このアルバム、制作状況についてはライナーに詳細に記されていますが、素材としてラブ・サウンズの象徴を取り上げながら、ポール・モーリア等と一線を画した斬新なインスト世界へのアプローチを率先して試みたもので、エレクトーンを主役に据えつつ、めきめきと存在感を伸ばしてきたシンセサイザーを、スパイスとして大胆に配しまくるというコンセプト。それでいて、ムード音楽の基本たるオーケストレーションも蔑ろにしていない。スタジオにモーグ入れましたよ、派手にやっちゃおうみたいな73年の精神から確実に一歩踏み出ている。ちなみに使用されたシンセは、ミニ・コルグ700S、ローランドのSH-1000とSH-3。「箪笥」からは想像もつかない、当時最先鋭のコンパクトなモデルで、田代ユリさんが面白そうに弾いている制作現場写真も載せられている。エレクトーンはEX-42。革新的モデルGX-1の登場前夜だけあり、シンセとバランスをとるように音色は慎重に選ばれているようだ。

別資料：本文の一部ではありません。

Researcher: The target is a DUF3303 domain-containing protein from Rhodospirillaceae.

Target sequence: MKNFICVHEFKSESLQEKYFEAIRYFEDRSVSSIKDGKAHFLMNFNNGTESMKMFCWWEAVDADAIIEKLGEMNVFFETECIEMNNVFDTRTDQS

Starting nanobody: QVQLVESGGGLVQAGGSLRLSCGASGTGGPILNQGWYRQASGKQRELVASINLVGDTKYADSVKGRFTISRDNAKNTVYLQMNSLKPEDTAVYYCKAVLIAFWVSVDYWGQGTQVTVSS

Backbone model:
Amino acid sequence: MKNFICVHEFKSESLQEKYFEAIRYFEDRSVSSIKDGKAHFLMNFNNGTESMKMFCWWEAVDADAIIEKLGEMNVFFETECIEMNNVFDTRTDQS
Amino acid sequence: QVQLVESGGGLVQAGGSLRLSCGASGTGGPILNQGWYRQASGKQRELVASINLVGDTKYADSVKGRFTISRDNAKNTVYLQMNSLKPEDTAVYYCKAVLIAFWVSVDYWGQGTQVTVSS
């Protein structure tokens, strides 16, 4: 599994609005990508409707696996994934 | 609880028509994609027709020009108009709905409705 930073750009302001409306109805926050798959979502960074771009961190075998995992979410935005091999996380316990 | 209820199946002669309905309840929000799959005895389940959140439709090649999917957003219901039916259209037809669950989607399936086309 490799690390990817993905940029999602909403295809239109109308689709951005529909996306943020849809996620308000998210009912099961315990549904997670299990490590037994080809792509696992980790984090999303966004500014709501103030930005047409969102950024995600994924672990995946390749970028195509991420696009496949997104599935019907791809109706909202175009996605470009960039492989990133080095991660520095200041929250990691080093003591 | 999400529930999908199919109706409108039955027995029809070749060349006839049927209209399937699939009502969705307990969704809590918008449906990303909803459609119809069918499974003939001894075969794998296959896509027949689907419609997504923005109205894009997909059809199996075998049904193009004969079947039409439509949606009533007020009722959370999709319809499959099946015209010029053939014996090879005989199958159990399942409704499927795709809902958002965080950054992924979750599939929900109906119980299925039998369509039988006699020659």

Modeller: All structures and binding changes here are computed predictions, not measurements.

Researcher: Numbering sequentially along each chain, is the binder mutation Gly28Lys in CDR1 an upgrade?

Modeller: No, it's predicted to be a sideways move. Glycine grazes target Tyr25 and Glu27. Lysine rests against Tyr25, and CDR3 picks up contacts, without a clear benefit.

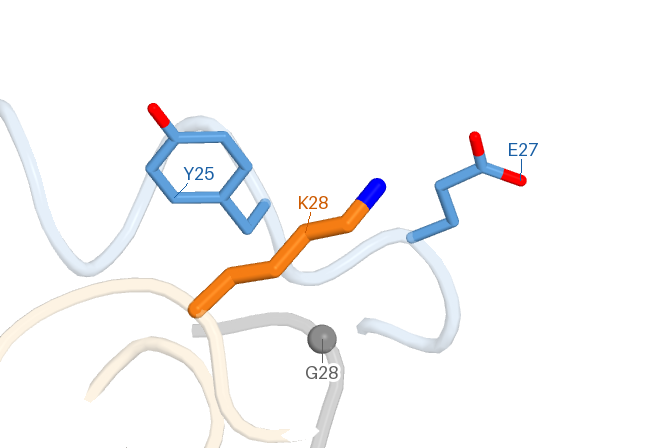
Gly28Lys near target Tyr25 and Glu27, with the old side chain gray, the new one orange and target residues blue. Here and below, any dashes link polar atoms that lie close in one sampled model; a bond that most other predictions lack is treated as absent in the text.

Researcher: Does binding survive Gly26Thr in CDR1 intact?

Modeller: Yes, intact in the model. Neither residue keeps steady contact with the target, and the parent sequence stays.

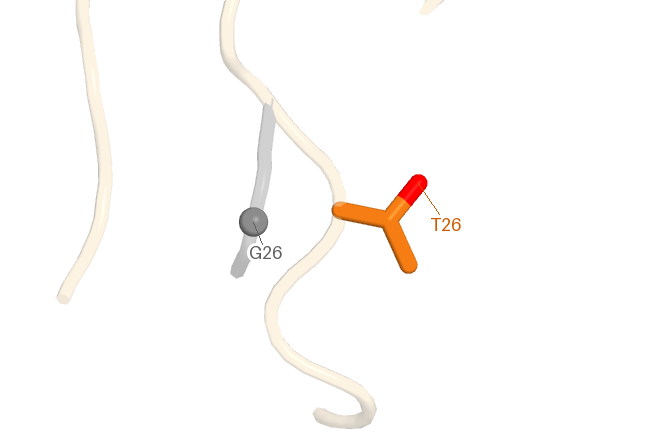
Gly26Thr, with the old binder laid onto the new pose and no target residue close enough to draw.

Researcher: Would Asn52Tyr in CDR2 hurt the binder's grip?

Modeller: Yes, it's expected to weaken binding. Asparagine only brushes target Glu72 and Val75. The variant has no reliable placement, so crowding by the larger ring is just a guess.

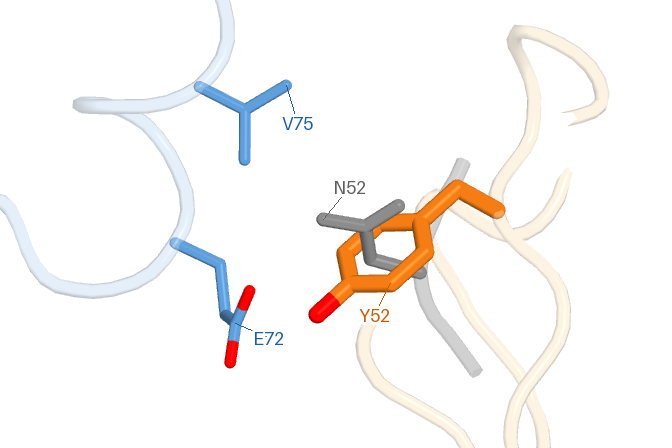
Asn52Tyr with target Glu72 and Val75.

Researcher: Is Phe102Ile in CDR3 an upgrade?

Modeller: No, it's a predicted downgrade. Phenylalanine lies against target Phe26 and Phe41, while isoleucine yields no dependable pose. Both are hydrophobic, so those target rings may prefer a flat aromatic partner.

まぁとにかく素材が極上だから、どうアレンジされているか考察する心構えも歌無歌謡の時と変えねばいけないのだけど、洗練されたインスト音楽としては安心して聴ける。ただ、「愛のプレリュード」の「together…」の部分で思い切りずっこけるんだよね。気合入った斬新な演奏なのに。「ロジャニコの名曲に何てことを」なんて言いたくないけど、これが当時の解釈力の限界なのかも。と同時に、肉体性を高めるために配されたはずのホーン・アレンジがうまく噛み合っていない部分が目立ち、CBSソニーのレコードというよりエルムのレコードかと錯覚させたりする。これはミキシングの問題もあるかもしれないけど。一つ一つの音が際立つようにミックスしてあると、それ故に変な部分が前に出てきたりするのだ。「ソング・フォー・ユー」のフルートなんかはいい感じだけど。どっちかというと、田代ユリアレンジの曲の方がバランスがうまく取れていて、聴きごたえがある。

問題のシンセなのだが、奇をてらった音色使いを主体にしながらあくまでも、全体に於けるスパイス的存在に徹していて、『スイッチト・オン・ヒット&ロック』のようなクレイジーさとは程遠い。ただ、その辺を考えすぎたのか、「イエスタデイ・ワンス・モア」の「still shines…」のとこでいきなり唸りをあげたり(その前のホーンのアンサンブルの響きがエルムテイスト濃厚なので余計に滑稽)、R2-D2のさえずり(?)で始まる「動物と子供たちの詩」のロマンティックな響きの中に突如割って入ったりとか、むしろ爆笑を誘発する部分もそこここに。プログラマーとして参加した和田則彦氏は、やはりその辺も意識していたのだろうか。何せ「へ」のレコードを作った人ですからね。

当時のクリスタル・サウンズのレコードの、一切肩に力が入っていない音作りと好対照ではあるけれど、これも時代の色なんだなと感じさせる貴重な1枚。